The commission forwarded the analysis to member states this week, adding that governments should notify the 150 companies that hold gas contracts with Russia, the person said. The EU also said it planned to provide further guidance on the situation to help countries and businesses.
The Netherlands this week asked its companies to refuse the new gas payment terms demanded by Russia. “The Dutch government agrees with the conclusion of the European Commission,” a spokesperson for the Dutch Ministry of Economic Affairs and Climate Policy told Bloomberg. “This means that Dutch companies are not allowed to agree to these conditions.”
Gazprom’s gas exports to the Netherlands are relatively small by regional standards, with supplies to the country accounting for only around 4% of the Russian gas giant’s shipments to the EU and Turkey in the first half of the year. ‘last year.
German Economy Minister Robert Habeck acknowledged the committee’s report to Politico, adding, “We cannot allow any circumvention of sanctions through backdoors.” He, however, did not say whether his government agreed with the assessment, or specify what action Germany would take. Germany is particularly exposed since half of its gas and coal comes from Russia.

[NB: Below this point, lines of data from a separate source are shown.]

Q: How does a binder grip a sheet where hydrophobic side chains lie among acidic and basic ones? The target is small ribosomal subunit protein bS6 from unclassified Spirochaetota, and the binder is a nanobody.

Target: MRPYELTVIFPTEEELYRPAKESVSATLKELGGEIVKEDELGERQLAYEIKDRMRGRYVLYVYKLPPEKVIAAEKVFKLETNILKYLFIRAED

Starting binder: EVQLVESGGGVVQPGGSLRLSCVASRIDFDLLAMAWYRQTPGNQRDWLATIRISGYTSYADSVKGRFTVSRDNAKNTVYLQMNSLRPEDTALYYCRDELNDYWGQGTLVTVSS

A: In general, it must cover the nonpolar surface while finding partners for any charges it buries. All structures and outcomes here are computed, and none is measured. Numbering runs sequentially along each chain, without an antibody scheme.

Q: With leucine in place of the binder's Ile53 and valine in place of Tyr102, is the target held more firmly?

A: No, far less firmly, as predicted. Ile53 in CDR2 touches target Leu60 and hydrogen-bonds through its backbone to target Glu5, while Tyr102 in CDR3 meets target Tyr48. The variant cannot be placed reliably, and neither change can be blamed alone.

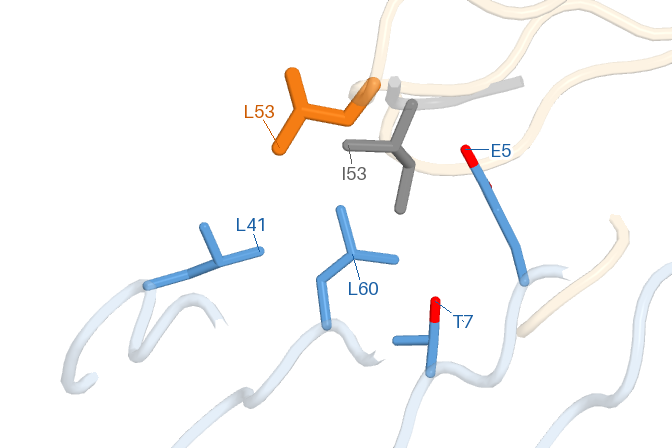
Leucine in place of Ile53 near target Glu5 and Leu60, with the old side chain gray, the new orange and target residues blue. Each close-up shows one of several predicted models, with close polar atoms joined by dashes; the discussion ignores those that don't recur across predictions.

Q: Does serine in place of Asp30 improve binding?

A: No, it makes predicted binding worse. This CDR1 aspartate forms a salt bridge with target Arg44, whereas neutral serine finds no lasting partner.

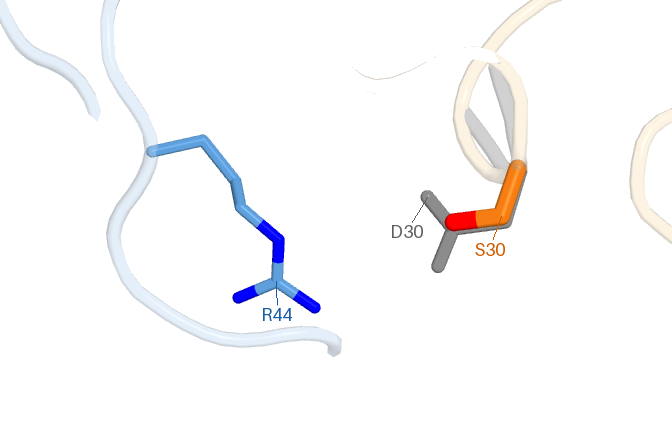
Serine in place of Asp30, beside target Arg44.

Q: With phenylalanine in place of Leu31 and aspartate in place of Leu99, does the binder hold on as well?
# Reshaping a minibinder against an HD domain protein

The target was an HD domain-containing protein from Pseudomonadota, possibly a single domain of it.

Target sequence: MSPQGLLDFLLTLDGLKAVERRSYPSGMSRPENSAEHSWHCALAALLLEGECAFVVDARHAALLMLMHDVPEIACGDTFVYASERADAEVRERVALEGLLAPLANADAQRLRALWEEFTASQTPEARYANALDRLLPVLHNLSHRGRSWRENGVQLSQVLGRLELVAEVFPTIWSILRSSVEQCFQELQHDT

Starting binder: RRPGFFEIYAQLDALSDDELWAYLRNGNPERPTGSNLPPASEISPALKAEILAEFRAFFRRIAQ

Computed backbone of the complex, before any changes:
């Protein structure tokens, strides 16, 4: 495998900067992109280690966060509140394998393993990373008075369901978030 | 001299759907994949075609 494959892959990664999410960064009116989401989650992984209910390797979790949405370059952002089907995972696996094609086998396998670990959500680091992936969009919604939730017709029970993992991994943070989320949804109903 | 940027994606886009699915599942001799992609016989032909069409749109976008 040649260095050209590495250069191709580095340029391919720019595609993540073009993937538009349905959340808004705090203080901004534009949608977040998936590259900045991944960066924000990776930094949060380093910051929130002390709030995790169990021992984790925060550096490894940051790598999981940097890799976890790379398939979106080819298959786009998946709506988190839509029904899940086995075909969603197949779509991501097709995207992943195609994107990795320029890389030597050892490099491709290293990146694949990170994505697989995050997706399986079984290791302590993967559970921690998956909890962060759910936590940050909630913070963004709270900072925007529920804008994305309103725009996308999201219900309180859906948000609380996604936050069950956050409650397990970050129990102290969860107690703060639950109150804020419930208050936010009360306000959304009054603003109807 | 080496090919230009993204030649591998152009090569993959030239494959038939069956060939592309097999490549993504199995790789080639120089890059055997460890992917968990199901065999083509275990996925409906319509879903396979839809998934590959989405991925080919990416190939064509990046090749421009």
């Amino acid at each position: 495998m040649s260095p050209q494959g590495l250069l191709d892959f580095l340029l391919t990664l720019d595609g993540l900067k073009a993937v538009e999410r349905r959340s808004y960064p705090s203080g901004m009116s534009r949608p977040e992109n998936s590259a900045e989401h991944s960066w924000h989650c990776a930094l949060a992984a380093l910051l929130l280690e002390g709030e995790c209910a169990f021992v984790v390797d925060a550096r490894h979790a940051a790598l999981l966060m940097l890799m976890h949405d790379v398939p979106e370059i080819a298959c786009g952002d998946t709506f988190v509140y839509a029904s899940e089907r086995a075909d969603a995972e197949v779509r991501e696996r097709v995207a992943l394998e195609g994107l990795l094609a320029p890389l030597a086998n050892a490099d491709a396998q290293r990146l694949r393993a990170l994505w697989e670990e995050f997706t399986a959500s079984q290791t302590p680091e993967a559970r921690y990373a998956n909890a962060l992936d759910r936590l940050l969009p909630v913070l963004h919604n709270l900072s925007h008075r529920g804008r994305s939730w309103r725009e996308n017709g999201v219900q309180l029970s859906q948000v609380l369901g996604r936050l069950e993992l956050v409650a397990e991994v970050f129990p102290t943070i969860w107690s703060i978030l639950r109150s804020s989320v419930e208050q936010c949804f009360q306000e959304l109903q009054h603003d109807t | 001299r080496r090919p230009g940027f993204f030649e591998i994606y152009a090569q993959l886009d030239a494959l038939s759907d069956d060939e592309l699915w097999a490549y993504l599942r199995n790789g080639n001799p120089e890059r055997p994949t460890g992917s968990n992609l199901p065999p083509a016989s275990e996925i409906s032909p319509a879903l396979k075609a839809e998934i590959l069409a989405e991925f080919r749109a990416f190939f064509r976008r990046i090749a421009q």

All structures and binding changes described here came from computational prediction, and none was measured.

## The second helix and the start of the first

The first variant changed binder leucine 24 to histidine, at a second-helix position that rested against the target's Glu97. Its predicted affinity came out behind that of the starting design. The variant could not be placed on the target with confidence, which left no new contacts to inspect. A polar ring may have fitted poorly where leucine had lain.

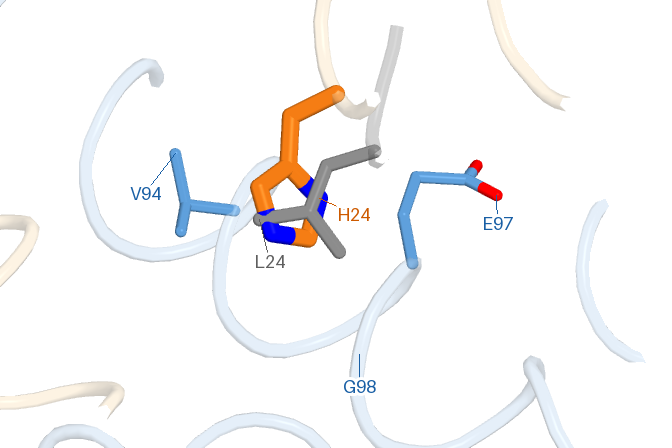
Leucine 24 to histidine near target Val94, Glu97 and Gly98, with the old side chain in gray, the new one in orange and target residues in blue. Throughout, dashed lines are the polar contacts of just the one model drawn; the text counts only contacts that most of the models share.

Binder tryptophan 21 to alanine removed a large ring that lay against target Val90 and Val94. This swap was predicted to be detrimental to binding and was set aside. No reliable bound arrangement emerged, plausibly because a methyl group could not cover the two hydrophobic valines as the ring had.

The commission is working on a sixth sanctions package that could include restrictions on certain oil imports and goods, according to a person familiar with the work, but member states including Germany, Austria and Hungary have expressed concerns. reservations about a full embargo. Even then, the commission is unlikely to come up with anything concrete before the second round of France’s April 24 elections, two separate officials said.